■ How to complete this task
In this exercise, print only the lines of the records below from the one with "## 1. Arg31Lys and Thr33Pro" through the one with "Arg31Lys and Thr33Pro near", inclusive. Pictures are not part of the copy.

■ Material for the task
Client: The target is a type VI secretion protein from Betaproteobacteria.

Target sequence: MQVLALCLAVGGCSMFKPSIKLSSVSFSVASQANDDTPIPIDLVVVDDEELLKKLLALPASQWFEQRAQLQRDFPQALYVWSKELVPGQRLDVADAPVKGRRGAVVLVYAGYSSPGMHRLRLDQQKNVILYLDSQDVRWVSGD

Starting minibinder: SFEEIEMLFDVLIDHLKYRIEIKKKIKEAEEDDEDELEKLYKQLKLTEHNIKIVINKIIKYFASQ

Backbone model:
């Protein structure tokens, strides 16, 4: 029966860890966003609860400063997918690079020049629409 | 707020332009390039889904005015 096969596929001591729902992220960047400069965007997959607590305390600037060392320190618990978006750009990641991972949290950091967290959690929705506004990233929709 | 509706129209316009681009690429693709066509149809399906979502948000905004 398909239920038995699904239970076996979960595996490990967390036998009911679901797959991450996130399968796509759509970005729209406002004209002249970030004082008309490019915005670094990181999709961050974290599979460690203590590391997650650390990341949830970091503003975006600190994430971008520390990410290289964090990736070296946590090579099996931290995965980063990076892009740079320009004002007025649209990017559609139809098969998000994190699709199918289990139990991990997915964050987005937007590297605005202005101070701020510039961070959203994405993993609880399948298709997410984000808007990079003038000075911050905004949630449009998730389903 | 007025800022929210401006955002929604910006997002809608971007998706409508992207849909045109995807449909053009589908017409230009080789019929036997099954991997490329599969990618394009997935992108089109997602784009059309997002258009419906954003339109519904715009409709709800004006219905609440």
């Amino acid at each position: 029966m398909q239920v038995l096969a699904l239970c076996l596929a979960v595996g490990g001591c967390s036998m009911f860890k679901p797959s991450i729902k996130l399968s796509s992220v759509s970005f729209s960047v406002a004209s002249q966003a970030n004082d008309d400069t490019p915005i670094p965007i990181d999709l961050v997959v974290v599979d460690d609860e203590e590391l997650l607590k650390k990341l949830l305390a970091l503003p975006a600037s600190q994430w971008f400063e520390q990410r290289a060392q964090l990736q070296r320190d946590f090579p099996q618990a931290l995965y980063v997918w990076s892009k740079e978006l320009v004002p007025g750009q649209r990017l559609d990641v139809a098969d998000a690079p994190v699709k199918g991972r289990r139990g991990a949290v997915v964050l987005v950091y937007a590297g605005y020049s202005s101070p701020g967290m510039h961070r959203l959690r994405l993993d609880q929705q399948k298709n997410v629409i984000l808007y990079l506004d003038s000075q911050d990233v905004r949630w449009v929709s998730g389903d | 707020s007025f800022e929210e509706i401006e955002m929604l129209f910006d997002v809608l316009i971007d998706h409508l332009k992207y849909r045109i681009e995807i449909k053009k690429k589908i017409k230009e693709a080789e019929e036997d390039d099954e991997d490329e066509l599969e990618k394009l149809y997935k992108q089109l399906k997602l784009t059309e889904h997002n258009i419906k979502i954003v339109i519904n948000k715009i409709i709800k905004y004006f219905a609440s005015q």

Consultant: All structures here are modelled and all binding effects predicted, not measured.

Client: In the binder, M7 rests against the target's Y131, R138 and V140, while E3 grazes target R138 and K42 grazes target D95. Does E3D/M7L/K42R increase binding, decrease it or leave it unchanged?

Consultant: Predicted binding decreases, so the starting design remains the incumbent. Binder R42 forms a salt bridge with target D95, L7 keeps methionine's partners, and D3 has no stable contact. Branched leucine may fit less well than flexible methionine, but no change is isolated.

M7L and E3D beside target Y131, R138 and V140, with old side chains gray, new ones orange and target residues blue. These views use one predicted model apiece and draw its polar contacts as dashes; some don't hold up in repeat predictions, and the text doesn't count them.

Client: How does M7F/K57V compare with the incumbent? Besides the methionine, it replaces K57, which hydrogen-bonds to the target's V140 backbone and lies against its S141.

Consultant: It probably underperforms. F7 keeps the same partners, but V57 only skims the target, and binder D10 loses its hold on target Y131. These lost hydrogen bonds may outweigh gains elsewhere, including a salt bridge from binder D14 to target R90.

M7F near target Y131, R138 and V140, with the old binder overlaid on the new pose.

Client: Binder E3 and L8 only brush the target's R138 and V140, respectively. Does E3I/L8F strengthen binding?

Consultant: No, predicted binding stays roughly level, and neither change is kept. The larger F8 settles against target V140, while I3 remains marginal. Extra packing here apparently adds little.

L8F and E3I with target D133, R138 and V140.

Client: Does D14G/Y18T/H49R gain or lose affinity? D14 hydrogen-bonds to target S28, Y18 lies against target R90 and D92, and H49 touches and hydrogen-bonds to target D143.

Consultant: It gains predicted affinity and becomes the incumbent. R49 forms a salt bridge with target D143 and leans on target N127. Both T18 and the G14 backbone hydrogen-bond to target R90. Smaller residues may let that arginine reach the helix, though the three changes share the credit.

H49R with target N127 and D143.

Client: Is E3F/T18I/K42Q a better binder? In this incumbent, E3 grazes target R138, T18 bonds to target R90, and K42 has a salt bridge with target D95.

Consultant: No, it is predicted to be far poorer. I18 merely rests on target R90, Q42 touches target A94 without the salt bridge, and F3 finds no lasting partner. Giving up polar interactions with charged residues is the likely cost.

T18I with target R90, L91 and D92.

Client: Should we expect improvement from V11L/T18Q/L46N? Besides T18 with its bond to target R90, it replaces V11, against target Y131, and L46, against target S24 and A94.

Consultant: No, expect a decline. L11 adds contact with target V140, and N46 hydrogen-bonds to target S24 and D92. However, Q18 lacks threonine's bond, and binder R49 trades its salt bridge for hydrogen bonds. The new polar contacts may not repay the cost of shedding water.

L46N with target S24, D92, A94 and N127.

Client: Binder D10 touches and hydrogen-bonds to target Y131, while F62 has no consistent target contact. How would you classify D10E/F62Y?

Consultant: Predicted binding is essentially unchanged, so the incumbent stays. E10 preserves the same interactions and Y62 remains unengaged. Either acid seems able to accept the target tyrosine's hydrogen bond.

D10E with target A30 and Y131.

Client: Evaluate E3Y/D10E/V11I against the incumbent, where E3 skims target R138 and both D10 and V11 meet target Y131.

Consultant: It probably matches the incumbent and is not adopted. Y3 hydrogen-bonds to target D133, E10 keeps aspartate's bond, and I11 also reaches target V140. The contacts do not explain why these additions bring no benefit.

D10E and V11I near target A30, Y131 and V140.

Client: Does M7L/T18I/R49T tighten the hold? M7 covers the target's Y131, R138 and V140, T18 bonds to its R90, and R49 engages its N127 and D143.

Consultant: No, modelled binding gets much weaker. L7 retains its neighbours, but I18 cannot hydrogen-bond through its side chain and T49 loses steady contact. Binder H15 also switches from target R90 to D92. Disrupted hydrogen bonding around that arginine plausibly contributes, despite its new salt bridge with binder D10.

==

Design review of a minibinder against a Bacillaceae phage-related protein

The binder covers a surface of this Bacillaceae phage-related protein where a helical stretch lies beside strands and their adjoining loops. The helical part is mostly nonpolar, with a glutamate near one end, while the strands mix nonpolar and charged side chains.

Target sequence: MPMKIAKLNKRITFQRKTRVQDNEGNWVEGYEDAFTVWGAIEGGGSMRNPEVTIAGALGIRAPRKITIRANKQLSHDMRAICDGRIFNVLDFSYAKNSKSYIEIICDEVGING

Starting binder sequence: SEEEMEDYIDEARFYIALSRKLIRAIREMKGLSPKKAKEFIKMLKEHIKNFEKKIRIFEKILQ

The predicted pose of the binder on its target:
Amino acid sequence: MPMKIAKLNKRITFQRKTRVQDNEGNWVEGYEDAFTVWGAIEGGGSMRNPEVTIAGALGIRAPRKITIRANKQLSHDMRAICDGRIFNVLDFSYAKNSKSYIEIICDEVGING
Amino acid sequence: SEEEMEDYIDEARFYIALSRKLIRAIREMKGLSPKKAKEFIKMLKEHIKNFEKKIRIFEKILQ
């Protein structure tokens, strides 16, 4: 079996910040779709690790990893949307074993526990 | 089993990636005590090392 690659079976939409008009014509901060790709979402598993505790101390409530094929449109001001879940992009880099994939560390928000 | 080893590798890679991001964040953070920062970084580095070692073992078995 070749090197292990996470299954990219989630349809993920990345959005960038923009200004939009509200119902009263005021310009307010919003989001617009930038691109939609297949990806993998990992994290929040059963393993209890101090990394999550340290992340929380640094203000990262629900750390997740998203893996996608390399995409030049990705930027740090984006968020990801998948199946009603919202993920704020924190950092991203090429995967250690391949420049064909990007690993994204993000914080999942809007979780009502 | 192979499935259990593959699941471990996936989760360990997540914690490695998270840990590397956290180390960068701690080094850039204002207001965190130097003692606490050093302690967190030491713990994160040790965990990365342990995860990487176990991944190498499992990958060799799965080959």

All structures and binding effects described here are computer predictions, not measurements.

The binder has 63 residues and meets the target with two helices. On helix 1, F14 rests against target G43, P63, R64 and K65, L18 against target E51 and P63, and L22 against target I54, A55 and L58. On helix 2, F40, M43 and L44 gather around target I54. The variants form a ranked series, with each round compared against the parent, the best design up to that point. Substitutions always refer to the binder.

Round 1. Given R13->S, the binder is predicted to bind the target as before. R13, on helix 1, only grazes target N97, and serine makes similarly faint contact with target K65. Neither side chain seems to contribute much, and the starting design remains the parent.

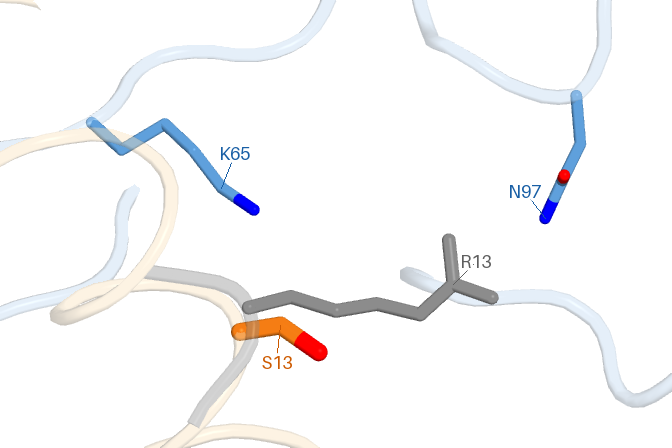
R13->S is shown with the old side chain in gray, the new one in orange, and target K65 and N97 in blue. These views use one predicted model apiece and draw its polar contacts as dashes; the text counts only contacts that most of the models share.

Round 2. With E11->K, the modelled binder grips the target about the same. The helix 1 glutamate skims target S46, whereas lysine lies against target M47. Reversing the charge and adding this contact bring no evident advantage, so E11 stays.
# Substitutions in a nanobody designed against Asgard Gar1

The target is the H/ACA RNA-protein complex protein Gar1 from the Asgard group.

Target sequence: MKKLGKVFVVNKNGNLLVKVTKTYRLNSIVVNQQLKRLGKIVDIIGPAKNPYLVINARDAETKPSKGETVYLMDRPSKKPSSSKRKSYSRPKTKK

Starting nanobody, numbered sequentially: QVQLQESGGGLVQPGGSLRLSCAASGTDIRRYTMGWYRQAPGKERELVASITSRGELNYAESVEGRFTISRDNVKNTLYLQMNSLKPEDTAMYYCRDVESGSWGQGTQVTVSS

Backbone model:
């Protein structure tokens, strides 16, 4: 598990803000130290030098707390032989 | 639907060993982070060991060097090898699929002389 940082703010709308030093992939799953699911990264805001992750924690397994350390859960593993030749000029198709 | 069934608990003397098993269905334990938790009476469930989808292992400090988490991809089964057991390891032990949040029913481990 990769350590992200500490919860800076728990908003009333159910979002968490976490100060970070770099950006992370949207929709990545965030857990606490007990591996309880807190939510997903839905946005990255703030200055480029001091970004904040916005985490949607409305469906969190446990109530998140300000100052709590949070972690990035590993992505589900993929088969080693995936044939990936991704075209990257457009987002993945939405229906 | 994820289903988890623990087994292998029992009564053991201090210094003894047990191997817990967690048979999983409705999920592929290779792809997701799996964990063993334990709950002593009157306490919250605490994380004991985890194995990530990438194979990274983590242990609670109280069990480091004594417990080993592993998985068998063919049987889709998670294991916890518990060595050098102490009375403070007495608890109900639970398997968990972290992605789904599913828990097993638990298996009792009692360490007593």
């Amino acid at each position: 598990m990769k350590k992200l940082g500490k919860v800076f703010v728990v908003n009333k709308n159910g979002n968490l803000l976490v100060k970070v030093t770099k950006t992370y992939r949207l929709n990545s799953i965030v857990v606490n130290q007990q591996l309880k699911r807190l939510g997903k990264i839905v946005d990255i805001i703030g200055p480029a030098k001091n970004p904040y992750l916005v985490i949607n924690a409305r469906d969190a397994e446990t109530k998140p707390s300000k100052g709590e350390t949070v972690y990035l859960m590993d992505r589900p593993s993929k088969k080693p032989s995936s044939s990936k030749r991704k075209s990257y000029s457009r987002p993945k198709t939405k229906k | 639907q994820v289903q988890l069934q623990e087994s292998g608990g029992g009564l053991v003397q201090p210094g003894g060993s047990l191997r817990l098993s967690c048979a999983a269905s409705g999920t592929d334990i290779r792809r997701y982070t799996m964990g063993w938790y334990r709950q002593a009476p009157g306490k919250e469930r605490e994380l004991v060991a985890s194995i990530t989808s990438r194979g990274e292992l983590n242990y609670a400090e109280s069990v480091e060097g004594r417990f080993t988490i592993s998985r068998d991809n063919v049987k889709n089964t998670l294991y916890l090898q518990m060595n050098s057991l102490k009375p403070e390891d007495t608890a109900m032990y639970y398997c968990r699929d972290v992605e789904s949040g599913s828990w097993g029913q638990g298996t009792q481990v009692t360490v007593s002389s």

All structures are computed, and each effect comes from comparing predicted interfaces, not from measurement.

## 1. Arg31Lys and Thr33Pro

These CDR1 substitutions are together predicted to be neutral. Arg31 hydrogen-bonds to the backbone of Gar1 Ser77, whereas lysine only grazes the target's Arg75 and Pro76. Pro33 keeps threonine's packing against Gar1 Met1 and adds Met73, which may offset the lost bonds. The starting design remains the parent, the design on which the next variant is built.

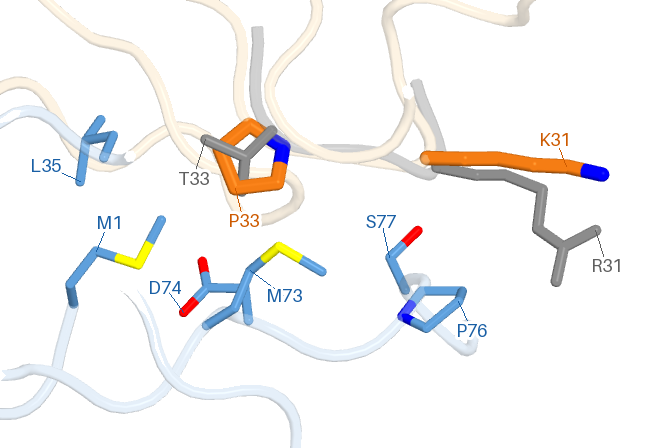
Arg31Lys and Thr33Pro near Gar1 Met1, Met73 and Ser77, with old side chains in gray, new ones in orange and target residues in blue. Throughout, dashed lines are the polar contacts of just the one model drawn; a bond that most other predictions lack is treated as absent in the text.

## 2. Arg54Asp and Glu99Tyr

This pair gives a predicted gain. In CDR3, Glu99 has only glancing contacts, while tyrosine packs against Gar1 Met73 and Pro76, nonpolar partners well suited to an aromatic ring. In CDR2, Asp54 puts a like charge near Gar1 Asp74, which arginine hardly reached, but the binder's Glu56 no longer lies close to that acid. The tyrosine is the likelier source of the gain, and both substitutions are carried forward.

■ Solution for this exercise
## 1. Arg31Lys and Thr33Pro

These CDR1 substitutions are together predicted to be neutral. Arg31 hydrogen-bonds to the backbone of Gar1 Ser77, whereas lysine only grazes the target's Arg75 and Pro76. Pro33 keeps threonine's packing against Gar1 Met1 and adds Met73, which may offset the lost bonds. The starting design remains the parent, the design on which the next variant is built.

Arg31Lys and Thr33Pro near Gar1 Met1, Met73 and Ser77, with old side chains in gray, new ones in orange and target residues in blue. Throughout, dashed lines are the polar contacts of just the one model drawn; a bond that most other predictions lack is treated as absent in the text.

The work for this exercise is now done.